WHAT YOU SHOULD DO –
Find the lines in the records that carry the word "isomerase". Copy each one.

* * * * *

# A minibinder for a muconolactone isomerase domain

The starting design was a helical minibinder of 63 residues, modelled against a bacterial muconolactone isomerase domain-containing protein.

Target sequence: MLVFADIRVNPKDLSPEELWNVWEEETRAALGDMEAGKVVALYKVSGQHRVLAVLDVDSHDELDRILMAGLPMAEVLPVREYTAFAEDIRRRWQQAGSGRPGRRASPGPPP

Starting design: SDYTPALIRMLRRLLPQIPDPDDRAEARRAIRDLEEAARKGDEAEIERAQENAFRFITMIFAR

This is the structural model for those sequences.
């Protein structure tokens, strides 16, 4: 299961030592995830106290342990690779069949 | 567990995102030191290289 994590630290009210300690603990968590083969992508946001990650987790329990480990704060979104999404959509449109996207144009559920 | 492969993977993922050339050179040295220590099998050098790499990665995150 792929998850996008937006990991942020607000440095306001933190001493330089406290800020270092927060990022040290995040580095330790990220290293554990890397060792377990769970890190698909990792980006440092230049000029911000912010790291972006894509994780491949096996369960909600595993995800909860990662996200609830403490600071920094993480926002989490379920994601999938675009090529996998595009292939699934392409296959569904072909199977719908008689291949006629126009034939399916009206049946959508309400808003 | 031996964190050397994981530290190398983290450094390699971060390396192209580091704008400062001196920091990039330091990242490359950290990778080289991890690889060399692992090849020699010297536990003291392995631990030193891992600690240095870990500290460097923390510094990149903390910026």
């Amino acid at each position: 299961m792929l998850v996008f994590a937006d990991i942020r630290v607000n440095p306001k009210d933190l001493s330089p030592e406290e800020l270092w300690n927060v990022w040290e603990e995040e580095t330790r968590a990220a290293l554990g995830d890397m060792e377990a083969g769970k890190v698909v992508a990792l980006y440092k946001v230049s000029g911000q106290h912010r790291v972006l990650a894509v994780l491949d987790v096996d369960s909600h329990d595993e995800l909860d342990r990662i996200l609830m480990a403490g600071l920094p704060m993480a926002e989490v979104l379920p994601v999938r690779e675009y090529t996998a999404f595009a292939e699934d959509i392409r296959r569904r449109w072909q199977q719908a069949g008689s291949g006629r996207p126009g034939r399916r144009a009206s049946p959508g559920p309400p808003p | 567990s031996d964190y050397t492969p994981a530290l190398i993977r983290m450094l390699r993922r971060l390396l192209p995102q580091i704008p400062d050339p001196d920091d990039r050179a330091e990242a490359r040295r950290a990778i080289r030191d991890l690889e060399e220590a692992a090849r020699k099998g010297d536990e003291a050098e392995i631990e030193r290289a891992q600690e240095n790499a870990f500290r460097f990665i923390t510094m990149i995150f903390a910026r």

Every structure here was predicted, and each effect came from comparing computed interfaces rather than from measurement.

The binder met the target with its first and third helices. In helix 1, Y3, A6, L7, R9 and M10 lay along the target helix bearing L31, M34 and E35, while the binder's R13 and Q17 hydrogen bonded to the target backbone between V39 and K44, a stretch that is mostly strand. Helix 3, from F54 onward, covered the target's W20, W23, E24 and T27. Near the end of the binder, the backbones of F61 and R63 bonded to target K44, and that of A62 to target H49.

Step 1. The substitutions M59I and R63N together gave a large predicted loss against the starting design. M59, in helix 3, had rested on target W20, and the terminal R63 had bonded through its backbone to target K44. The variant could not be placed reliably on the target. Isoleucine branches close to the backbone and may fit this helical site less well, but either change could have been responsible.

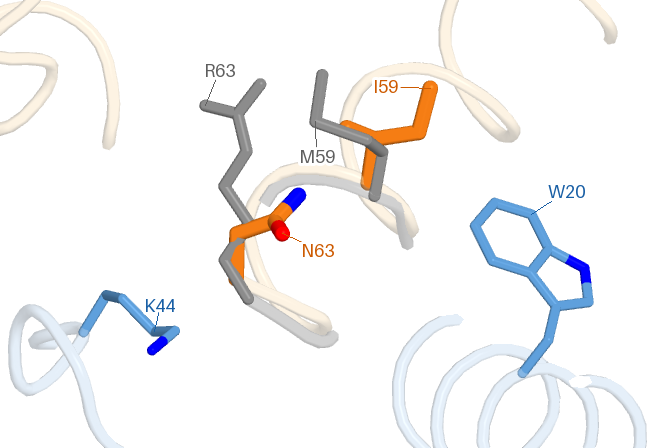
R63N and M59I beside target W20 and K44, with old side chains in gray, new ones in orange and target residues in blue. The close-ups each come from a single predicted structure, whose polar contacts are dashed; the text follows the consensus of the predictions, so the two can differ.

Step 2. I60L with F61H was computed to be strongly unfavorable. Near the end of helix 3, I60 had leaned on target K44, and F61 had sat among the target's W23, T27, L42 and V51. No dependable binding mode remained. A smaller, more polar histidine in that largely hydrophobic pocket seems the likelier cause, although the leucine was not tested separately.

* * * * *

THE ANSWER –
# A minibinder for a muconolactone isomerase domain
The starting design was a helical minibinder of 63 residues, modelled against a bacterial muconolactone isomerase domain-containing protein.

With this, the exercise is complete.